Instructions to follow: Beginning at the line containing "Q40F near target A81, L103 and P105.", repeat each line below exactly up to and including the line containing "## Trial 6: S21A". Do not repeat the pictures.

Stored data entries:
Start of Block

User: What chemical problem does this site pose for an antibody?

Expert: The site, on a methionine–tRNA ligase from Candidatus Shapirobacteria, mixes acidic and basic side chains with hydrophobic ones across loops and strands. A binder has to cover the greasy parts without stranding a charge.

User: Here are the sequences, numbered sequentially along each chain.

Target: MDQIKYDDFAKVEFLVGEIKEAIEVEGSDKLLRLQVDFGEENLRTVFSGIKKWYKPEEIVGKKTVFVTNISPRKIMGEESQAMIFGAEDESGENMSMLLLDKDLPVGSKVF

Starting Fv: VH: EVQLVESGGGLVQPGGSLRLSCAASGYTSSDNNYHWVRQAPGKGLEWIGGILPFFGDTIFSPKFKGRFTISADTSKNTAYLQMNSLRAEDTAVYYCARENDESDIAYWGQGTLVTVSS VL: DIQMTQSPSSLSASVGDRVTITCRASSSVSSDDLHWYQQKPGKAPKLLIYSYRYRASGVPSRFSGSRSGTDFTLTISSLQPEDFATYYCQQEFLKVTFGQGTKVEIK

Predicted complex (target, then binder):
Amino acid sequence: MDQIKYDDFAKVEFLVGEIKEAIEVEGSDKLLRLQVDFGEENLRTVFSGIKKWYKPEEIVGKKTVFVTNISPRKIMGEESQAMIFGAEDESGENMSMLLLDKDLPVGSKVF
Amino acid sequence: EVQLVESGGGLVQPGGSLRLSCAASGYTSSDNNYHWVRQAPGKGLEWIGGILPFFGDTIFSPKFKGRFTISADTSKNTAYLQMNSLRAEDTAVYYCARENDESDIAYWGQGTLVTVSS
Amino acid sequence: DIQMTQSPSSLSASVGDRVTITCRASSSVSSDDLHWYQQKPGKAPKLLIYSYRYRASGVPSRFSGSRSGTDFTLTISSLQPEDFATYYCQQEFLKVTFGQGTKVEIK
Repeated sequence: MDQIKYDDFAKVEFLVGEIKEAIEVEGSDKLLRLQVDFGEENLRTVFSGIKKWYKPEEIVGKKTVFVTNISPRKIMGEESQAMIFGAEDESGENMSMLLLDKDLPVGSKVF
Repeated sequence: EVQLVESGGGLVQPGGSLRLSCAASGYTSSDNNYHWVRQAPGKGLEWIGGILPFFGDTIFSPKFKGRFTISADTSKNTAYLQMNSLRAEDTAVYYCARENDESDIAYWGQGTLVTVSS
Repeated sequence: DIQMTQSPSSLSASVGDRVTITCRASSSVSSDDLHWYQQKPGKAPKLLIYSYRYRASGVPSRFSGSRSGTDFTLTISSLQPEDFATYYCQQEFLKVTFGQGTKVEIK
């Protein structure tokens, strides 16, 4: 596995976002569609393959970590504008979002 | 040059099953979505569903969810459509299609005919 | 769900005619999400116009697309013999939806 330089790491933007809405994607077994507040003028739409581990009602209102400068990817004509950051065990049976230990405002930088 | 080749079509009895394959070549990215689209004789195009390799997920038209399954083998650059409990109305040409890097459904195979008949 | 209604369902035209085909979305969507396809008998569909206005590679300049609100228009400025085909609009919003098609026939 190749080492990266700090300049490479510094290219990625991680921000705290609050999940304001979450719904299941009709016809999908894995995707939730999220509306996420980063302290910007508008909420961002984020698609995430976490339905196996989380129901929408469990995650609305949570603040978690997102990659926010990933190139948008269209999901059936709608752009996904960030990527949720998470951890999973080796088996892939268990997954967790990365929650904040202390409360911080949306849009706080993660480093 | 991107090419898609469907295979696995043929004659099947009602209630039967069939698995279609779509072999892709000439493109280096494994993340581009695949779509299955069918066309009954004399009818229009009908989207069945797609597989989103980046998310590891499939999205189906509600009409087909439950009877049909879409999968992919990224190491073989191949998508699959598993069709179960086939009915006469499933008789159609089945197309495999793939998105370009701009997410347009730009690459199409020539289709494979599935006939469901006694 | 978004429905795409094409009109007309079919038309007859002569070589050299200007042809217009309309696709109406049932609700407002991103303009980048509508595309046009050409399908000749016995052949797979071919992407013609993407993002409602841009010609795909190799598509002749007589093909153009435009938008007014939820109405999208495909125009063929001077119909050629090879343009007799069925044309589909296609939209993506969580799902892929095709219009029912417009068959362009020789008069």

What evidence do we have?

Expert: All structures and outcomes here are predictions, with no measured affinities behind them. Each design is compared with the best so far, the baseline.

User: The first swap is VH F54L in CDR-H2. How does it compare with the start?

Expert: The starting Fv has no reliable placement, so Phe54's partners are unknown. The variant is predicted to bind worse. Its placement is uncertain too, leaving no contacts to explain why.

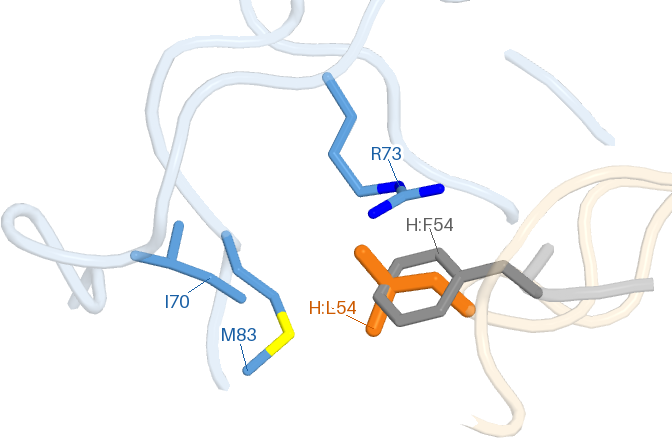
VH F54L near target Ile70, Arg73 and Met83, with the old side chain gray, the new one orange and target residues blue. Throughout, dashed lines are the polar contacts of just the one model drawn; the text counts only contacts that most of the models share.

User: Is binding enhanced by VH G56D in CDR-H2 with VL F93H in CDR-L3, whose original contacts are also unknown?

End of Block
Start of Block

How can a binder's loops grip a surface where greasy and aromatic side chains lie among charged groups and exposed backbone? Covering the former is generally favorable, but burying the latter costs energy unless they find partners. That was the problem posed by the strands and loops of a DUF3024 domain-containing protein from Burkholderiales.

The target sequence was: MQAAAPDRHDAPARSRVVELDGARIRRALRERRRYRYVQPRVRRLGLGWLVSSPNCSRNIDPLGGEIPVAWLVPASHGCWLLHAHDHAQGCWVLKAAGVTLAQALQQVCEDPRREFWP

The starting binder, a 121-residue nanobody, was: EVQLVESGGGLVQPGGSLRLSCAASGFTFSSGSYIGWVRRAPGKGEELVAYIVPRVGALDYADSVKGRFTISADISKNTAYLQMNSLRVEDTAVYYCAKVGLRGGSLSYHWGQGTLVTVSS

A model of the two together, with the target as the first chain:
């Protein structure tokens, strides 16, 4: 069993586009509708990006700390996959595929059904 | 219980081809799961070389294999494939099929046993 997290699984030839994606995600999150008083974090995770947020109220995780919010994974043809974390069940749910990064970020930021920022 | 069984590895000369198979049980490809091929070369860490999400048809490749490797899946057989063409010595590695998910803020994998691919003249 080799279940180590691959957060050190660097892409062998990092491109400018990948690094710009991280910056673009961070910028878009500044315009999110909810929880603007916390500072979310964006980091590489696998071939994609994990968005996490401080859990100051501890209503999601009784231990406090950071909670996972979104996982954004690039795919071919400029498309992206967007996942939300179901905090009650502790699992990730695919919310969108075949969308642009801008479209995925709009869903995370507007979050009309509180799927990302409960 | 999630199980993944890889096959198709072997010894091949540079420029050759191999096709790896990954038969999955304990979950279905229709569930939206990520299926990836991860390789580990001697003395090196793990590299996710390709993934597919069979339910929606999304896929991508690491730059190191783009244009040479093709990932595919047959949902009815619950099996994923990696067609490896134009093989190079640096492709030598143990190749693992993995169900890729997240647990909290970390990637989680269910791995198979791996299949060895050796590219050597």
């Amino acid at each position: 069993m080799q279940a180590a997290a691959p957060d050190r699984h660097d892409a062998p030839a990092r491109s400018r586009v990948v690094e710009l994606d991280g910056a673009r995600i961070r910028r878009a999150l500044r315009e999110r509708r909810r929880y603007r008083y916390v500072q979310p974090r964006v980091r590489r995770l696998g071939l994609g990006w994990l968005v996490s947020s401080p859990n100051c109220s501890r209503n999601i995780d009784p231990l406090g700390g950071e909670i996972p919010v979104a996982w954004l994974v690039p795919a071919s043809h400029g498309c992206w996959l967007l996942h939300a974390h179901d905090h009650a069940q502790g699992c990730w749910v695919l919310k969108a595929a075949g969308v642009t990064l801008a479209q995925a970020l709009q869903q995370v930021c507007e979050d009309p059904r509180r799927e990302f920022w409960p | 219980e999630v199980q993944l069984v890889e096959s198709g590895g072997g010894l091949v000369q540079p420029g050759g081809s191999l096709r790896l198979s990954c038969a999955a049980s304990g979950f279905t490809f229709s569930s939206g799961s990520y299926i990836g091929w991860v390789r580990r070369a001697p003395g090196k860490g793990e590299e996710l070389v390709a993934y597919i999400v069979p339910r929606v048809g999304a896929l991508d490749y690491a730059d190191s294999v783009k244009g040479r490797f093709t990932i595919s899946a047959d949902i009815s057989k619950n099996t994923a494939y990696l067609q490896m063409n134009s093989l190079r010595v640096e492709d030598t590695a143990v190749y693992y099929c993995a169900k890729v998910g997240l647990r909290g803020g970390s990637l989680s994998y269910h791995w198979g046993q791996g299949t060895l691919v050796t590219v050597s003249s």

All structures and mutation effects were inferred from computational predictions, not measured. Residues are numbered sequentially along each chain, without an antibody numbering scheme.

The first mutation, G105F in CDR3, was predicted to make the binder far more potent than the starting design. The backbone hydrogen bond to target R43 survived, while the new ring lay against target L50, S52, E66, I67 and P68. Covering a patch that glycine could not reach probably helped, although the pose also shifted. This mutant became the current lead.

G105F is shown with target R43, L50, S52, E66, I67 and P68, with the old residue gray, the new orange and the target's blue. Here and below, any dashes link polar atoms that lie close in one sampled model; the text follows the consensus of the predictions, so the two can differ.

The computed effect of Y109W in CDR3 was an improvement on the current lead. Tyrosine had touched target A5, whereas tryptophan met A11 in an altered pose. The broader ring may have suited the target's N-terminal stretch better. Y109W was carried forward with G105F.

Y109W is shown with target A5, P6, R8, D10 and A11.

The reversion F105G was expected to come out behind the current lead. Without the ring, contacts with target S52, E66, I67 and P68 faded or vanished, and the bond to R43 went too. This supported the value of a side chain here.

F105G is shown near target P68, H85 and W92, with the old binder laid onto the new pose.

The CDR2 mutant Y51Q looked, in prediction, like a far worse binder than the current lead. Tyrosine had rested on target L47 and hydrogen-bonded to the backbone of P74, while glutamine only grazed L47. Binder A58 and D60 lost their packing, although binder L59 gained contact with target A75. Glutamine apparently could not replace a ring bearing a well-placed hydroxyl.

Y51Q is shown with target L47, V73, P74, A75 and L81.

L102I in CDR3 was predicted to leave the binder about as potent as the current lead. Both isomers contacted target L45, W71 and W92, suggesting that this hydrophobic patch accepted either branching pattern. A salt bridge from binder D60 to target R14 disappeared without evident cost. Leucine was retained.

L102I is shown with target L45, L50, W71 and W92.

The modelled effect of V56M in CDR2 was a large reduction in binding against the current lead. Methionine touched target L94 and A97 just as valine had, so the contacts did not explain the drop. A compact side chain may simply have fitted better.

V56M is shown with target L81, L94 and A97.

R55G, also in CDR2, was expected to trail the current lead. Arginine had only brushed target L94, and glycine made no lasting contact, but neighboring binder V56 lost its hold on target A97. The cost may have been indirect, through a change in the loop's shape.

End of Block
Start of Block

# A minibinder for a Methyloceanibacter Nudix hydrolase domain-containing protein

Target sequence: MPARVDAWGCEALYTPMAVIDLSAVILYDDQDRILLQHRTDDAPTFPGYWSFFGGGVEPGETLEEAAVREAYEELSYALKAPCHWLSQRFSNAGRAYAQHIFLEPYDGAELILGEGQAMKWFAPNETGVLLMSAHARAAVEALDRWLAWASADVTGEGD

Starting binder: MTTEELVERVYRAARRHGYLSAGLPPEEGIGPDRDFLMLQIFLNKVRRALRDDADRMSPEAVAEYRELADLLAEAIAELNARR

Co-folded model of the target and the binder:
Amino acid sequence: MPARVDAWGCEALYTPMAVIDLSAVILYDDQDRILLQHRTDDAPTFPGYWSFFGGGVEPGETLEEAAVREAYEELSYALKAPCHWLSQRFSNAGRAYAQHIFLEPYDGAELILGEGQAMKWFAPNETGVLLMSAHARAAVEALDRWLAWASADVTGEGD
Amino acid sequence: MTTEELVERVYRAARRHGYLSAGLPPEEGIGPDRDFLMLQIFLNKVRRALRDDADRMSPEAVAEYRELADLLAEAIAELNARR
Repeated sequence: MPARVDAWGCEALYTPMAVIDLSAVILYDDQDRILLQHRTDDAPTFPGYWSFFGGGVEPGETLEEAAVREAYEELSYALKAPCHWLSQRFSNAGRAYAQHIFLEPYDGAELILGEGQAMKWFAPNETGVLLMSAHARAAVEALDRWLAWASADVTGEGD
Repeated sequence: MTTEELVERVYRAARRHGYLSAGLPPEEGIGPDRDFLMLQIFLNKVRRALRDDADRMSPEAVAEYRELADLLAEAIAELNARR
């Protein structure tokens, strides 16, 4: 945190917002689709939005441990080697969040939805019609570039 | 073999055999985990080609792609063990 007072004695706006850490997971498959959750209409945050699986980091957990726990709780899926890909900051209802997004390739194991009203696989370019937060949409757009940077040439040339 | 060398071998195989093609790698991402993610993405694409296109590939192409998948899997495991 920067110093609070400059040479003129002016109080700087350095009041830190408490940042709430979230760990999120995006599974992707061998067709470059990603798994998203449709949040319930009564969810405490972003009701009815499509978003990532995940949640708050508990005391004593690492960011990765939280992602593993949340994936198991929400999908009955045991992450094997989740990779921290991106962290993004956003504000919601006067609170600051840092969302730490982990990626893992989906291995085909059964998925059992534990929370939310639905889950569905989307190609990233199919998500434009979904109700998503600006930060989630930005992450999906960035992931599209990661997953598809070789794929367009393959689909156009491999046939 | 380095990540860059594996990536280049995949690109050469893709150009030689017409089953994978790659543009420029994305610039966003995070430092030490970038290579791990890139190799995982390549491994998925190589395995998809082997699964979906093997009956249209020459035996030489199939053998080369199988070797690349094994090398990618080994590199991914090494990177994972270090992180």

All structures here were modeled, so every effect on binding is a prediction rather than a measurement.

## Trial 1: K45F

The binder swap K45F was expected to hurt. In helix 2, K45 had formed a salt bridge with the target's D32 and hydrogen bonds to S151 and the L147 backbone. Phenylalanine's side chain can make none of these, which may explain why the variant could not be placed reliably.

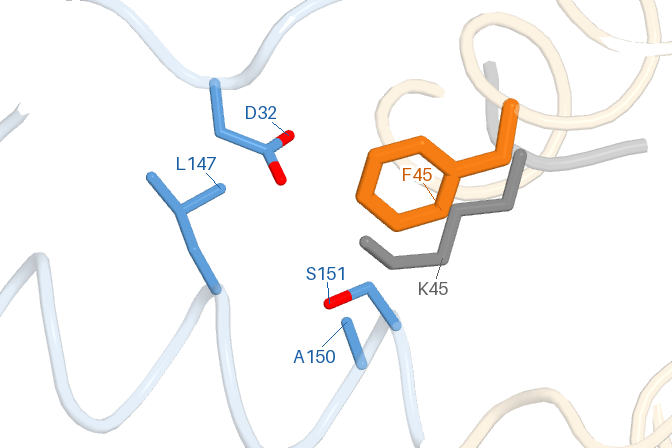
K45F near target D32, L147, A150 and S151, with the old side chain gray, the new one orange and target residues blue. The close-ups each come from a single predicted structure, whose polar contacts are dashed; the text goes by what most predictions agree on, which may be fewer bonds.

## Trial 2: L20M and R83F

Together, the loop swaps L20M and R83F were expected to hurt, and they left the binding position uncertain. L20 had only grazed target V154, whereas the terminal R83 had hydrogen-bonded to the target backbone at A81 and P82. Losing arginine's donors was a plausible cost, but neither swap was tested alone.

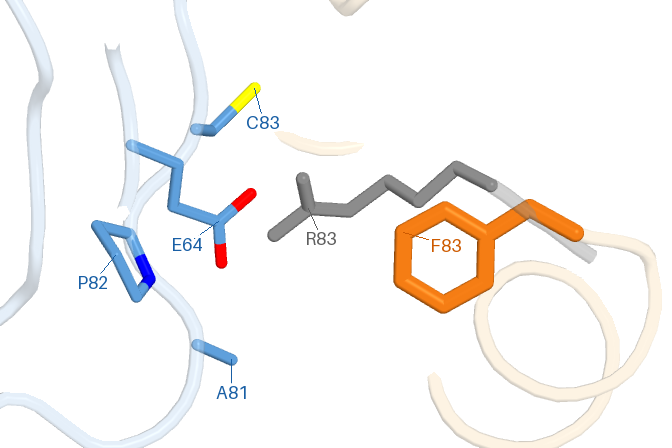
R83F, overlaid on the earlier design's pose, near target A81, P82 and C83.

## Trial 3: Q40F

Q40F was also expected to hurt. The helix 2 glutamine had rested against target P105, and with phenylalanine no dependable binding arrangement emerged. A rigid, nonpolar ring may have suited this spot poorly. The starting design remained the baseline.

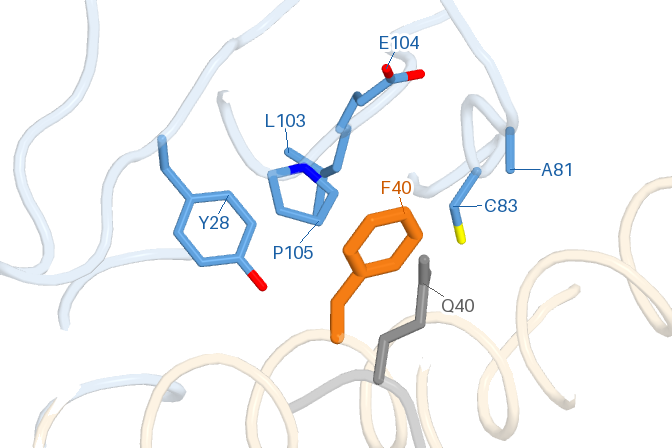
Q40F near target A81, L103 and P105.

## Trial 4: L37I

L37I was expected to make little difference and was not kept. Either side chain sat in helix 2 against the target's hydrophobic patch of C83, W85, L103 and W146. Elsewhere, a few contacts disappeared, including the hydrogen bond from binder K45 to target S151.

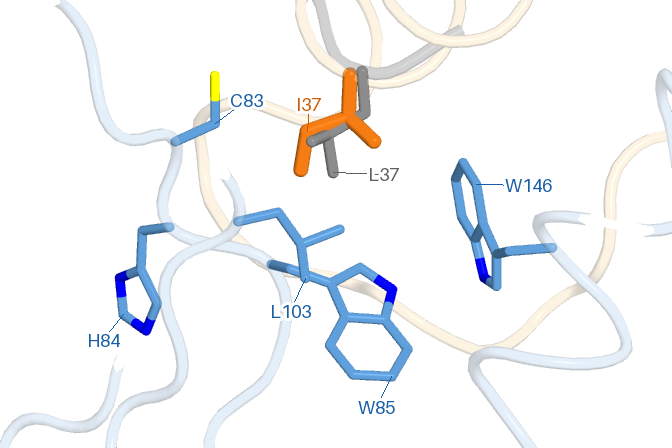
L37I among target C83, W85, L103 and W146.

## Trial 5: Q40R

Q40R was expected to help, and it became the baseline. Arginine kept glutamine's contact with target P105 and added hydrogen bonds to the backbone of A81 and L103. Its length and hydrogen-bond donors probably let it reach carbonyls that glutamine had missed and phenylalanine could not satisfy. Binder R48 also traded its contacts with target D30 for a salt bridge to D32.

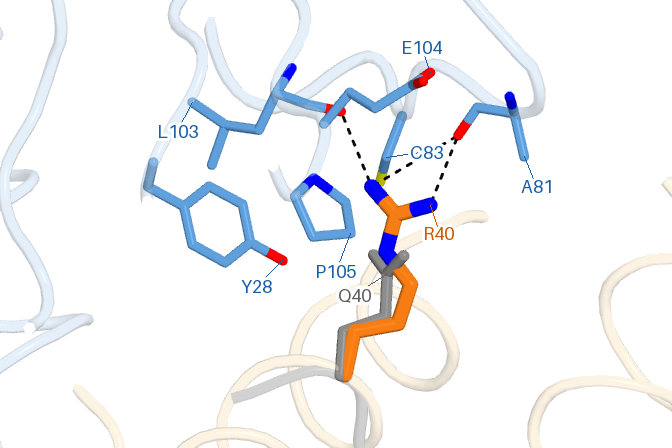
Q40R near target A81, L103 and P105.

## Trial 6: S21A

End of Block

Result for this exercise:
Q40F near target A81, L103 and P105.

## Trial 4: L37I

L37I was expected to make little difference and was not kept. Either side chain sat in helix 2 against the target's hydrophobic patch of C83, W85, L103 and W146. Elsewhere, a few contacts disappeared, including the hydrogen bond from binder K45 to target S151.

L37I among target C83, W85, L103 and W146.

## Trial 5: Q40R

Q40R was expected to help, and it became the baseline. Arginine kept glutamine's contact with target P105 and added hydrogen bonds to the backbone of A81 and L103. Its length and hydrogen-bond donors probably let it reach carbonyls that glutamine had missed and phenylalanine could not satisfy. Binder R48 also traded its contacts with target D30 for a salt bridge to D32.

Q40R near target A81, L103 and P105.

## Trial 6: S21A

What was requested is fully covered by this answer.